Second stage: MLLM – Enabling AI to open its eyes and see the world.
To break down the barriers of text, MLLM (Multimodal Large Language Model) was developed. It adds multimodal capabilities such as vision to the language model, enabling AI to not only understand text, but also process information such as images and charts.
This represents a qualitative leap. MLLM is no longer just about listening to you; it can "see" the product images you upload, understand trend charts in reports, and perform cross-modal fusion analysis. These models (such as Qwen-VL or Gemini) can upgrade enterprise applications from simple text-based customer service to intelligent assistants capable of processing visual information.
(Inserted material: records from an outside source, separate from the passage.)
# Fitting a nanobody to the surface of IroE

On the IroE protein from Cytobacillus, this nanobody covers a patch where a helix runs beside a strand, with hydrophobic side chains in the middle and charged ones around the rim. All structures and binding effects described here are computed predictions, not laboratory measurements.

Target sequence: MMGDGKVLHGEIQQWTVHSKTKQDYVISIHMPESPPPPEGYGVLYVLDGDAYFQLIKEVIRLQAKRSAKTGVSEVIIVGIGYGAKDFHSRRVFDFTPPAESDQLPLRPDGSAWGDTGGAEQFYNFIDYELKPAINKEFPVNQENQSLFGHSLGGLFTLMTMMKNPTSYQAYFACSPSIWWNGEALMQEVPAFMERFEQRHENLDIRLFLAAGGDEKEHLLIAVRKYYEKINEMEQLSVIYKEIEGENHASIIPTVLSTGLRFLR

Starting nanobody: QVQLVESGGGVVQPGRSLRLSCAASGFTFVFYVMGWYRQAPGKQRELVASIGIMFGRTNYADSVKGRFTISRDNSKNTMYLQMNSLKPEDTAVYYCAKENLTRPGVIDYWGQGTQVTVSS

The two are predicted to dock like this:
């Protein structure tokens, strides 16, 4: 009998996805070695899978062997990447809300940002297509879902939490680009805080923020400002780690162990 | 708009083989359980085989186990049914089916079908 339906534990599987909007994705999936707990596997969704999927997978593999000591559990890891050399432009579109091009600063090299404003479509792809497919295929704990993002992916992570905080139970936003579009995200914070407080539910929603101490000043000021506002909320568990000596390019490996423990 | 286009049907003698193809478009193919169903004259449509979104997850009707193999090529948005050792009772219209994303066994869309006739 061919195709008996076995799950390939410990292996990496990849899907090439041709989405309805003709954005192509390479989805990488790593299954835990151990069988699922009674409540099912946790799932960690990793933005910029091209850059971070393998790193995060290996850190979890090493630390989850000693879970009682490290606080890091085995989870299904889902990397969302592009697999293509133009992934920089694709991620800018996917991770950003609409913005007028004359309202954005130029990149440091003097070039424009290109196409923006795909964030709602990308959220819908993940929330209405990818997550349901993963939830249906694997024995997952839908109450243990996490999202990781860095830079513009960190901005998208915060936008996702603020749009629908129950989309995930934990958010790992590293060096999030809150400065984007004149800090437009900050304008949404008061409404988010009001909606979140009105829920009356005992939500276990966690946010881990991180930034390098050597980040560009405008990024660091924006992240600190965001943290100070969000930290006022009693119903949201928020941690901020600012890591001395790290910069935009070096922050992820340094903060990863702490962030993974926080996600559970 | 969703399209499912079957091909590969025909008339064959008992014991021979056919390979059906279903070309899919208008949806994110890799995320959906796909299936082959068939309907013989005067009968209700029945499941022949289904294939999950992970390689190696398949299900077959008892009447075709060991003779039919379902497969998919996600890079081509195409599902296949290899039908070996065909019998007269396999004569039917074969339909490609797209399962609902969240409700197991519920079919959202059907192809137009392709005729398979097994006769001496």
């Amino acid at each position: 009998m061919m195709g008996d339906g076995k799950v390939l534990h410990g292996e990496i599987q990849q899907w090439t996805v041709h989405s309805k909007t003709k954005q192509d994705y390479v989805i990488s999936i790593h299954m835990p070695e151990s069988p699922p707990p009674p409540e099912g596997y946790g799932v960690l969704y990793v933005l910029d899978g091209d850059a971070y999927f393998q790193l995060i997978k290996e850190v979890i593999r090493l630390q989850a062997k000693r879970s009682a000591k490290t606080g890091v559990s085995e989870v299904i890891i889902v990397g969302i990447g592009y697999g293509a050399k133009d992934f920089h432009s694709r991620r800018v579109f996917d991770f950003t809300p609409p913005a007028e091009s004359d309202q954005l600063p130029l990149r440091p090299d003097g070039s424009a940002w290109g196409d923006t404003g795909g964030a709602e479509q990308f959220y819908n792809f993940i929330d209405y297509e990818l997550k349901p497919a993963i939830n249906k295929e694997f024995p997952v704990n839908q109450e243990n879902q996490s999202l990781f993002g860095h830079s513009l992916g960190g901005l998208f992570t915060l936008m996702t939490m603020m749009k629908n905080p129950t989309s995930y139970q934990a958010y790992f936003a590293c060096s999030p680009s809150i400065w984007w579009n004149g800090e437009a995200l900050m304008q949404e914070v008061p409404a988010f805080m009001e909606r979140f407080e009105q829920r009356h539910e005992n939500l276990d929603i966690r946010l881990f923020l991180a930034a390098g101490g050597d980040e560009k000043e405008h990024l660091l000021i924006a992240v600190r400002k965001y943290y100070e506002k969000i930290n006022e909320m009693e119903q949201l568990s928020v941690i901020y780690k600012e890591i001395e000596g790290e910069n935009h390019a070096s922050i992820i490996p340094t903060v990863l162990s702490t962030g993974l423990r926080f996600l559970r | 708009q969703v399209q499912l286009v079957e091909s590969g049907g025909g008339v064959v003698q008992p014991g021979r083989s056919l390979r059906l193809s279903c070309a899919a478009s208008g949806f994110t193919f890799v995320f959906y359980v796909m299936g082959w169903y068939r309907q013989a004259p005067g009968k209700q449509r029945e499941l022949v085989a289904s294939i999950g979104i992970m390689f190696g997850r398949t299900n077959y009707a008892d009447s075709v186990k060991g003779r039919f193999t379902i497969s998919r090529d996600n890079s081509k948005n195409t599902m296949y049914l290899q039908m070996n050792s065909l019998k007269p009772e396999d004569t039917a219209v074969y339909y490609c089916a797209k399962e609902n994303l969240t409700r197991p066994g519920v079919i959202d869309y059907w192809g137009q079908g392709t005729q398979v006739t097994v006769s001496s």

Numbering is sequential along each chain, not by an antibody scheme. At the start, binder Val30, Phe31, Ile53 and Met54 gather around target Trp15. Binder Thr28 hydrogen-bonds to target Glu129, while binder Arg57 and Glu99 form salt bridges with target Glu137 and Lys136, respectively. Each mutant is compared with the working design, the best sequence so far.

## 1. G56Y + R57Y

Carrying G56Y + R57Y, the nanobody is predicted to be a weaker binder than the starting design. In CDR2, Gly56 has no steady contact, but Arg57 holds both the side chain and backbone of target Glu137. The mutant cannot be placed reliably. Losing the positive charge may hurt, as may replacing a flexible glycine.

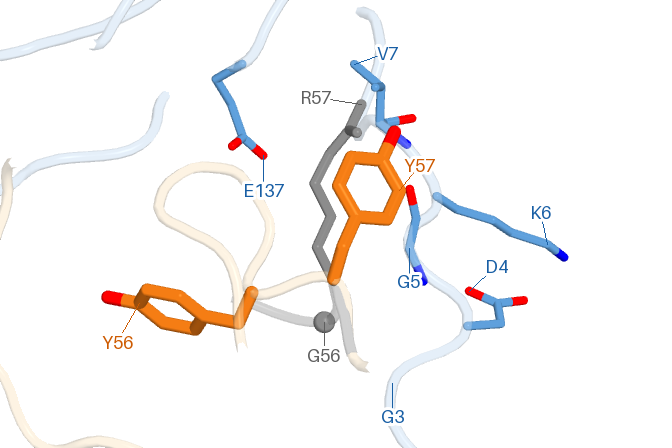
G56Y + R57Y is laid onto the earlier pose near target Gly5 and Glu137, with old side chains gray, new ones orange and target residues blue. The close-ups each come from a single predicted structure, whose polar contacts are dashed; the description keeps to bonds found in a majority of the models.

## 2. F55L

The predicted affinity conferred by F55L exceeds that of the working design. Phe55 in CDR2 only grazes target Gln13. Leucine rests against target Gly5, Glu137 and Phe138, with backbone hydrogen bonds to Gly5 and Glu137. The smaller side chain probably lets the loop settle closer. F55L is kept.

However, even when they can see the world, they may still experience logical gaps when dealing with complex causal relationships and in-depth decision-making.
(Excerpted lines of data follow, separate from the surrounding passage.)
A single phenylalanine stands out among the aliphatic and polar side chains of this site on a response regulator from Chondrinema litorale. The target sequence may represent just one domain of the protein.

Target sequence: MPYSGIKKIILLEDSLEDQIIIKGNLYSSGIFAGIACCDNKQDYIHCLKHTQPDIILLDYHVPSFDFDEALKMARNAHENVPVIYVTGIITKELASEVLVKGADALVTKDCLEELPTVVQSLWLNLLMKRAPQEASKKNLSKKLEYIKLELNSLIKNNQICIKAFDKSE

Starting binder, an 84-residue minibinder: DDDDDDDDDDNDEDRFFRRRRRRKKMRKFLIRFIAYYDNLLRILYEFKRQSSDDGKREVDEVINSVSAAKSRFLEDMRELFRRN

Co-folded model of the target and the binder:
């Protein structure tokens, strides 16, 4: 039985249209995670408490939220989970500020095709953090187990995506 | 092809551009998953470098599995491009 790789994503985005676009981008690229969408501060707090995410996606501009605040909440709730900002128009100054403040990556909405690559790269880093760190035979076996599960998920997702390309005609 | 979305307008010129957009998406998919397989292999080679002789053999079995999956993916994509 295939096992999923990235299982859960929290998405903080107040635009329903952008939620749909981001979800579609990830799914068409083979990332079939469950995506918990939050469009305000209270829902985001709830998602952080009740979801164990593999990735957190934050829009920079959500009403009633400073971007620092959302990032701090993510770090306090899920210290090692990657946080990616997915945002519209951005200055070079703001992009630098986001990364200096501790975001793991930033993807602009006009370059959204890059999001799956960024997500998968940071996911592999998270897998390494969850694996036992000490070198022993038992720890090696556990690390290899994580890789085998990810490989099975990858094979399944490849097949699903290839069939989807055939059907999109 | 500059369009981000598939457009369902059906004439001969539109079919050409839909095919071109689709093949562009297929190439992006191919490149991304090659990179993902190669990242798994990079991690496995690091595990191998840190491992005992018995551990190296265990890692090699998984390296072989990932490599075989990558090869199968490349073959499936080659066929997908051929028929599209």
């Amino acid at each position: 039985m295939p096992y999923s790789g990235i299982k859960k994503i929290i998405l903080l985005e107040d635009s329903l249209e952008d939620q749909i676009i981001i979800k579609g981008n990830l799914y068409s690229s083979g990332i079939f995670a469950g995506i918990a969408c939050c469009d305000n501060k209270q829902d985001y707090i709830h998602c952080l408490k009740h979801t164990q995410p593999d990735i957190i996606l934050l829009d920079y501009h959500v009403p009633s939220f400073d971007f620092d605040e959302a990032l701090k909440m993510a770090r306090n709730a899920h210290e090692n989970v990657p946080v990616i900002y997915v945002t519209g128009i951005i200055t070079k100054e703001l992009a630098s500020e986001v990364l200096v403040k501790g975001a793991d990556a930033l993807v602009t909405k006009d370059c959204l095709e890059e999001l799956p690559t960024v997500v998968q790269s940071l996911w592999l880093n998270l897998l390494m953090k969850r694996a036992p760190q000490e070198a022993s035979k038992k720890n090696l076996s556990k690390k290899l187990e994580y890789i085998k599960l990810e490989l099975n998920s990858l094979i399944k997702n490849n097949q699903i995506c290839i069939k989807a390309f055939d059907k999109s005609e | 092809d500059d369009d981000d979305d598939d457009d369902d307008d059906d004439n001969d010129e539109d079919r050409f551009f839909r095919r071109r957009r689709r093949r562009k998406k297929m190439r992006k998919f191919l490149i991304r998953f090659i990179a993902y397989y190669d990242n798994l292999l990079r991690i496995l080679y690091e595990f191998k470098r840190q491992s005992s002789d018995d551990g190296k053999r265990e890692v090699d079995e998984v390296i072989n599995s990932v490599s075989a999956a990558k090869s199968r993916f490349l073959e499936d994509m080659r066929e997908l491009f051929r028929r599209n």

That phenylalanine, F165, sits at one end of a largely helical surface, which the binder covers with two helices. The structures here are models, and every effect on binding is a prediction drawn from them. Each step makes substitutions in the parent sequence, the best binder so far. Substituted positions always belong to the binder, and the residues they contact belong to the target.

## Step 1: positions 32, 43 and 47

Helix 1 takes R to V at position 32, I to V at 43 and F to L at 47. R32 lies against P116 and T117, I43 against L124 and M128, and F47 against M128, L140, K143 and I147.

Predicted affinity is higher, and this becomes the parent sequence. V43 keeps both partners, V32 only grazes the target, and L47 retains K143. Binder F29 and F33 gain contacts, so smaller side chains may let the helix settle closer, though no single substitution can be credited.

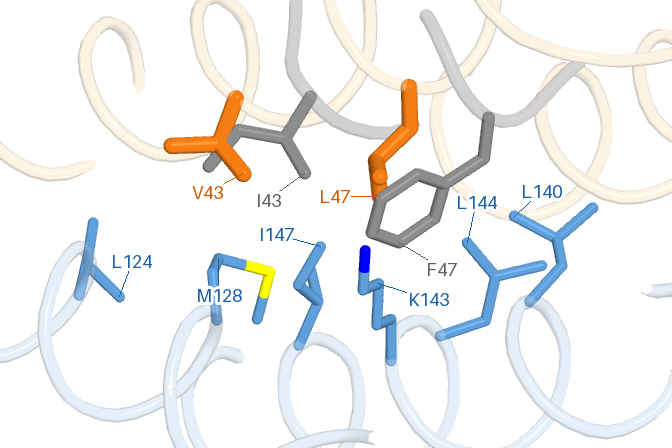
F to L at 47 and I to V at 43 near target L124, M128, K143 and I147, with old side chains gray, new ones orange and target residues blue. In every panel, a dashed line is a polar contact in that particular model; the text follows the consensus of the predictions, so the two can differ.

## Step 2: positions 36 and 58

Third Stage: Reasoning Model – Thinkers with the ability to "self-reflect"
The latest breakthrough in AI capabilities is in Reasoning Models, which focus on logic and decision-making. The core of these models (such as DeepSeek-R1 and Phi-4) is no longer just providing answers, but demonstrating their "thinking process".
Through CoT (Concept Chain) technology, reasoning models can break down complex problems into multiple steps and then deduce conclusions step by step. This has significant implications for enterprise applications.
- Medical diagnosis: It not only provides diagnostic results, but also deduces the pathological logic.
- Law and Compliance: It can provide compliance advice step by step based on laws and precedents.
- Mathematics and Engineering: Possesses precise computational and logical reasoning abilities.
In summary: How should businesses choose?
Connecting these three elements, we see the complete path of AI from "understanding language" to "understanding the world," and then to "being able to think":
- LLM: Suitable for handling purely text-based tasks (such as document summarization and email composition).
- MLLM: Suitable for scenarios that require understanding images and multimodal data (such as e-commerce search and security monitoring).
- Reasoning Model: Suitable for professional fields with high barriers to entry and requiring rigorous logic and decision-making paths (such as financial risk control and scientific research analysis).
In Taiwan AI Cloud's practical experience, companies should not blindly pursue the latest technologies, but rather choose appropriate model architectures based on the "task nature" of their business. Only by allocating the right resources to the right positions can AI transformation truly take root and flourish.